La respuesta de Schopenhauer, que a Campbell le gustaba hacer suya, era que la reacción y respuesta inmediata representaba la emergencia de una revelación metafísica que nada expresa mejor que la frase “Tú eres eso” 2 . Esto presupone, como escribió el filósofo alemán, su identificación con algo distinto de uno mismo, una penetración de la barrera entre personas, de modo que el otro ya no sea percibido como uno extraño indiferente sino como una persona “en la cual sufro, a pesar del hecho de que su piel no envuelve mis nervios” 3
Esta visión fundamental, sigue diciendo Schopenhauer, revela que “mi propio ser interior genuino existe realmente en toda criatura viviente ... (y) es la base de esa compasión (Mitleid) sobre la cual descansa toda virtud auténtica, es decir altruista, y cuya expresión se encuentra en toda buena acción”
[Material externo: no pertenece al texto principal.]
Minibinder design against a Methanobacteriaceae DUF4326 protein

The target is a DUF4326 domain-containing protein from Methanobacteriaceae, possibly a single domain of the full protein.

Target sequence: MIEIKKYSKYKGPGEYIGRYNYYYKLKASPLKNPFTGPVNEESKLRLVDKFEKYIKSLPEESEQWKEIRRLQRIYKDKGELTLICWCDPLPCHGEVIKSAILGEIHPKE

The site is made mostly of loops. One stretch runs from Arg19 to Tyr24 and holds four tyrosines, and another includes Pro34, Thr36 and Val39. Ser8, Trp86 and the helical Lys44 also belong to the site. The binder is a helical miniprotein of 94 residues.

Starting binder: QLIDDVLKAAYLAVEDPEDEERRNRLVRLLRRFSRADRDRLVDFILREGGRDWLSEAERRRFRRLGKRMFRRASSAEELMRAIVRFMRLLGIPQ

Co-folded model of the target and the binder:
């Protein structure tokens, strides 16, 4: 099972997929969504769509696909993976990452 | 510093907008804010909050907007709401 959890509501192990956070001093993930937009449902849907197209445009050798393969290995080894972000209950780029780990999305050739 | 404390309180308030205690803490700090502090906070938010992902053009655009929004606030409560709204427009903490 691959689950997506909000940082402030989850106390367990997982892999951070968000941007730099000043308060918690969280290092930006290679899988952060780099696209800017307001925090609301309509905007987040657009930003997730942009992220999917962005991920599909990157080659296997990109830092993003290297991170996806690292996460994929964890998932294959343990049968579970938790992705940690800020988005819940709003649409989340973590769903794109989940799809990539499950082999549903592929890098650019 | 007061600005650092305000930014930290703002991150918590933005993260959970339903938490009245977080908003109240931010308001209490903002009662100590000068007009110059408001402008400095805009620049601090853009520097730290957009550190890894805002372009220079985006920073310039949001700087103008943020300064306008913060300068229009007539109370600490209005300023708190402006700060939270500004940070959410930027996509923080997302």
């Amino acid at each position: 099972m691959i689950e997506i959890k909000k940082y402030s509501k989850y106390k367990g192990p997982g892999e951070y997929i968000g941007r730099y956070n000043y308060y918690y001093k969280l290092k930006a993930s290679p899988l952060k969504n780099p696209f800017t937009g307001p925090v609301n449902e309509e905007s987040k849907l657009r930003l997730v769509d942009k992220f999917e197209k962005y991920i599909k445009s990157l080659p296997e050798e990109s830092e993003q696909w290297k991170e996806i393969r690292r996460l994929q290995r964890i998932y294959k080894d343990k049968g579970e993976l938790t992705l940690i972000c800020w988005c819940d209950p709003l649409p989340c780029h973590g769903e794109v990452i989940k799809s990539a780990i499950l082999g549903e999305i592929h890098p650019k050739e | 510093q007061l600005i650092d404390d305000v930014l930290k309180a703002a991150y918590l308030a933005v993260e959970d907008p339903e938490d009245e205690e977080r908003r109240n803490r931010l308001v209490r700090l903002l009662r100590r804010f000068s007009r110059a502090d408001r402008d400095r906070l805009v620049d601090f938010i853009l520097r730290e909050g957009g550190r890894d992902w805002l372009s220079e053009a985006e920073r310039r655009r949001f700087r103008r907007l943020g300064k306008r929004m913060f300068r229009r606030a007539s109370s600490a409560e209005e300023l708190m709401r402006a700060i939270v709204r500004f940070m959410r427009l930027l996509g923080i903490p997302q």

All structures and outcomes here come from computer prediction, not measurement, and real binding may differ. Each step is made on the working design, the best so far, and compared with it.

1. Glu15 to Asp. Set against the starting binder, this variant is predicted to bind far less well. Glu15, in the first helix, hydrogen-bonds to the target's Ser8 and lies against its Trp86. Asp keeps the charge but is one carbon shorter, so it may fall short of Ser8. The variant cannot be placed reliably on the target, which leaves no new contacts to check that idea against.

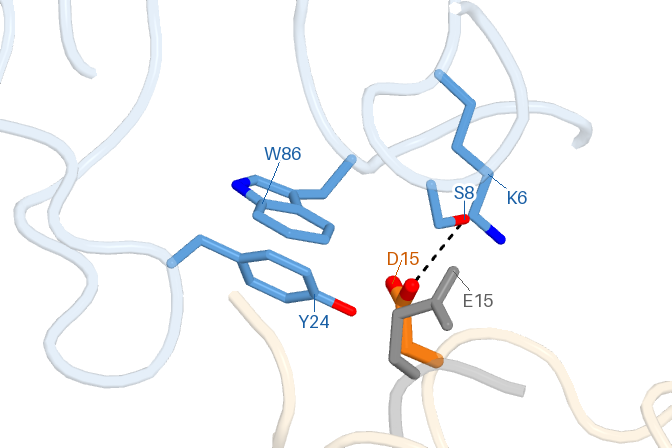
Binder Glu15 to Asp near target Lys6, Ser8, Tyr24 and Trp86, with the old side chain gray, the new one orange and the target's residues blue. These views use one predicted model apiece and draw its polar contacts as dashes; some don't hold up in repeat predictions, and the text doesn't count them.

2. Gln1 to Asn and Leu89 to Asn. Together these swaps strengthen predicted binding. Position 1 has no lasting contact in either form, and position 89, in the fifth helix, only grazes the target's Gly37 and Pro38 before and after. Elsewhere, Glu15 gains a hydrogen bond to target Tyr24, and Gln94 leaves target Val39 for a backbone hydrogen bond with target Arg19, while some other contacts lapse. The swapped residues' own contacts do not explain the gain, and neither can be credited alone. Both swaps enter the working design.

Joseph Campbell no sólo fue movido por la compasión en sus relaciones personales, como puede sentir fácilmente cualquiera que lo haya oído hablar o haya leído sus libros, sino que también entendió que esta revelación espiritual era básica para comprender el lenguaje metafórico a través del cual se expresan tanto la mitología como la religión, cuyas imágenes y energía fluyen desde una fuente común en la imaginación humana. “Las metáforas de cualquier mitología”, escribió, “pueden definirse como signos afectivos derivados de intuiciones de este juego del Yo a través de todas las formas de un estilo local de vida, manifestados mediante representaciones ritualizadas, relatos pedagógicos, plegarias, meditaciones, festivales anuales, etcétera, de tal modo que todos los miembros de la comunidad respectiva puedan tener acceso a su conocimiento, tanto en la mente como en el sentimiento, y puedan vivir en consecuencia” 5 .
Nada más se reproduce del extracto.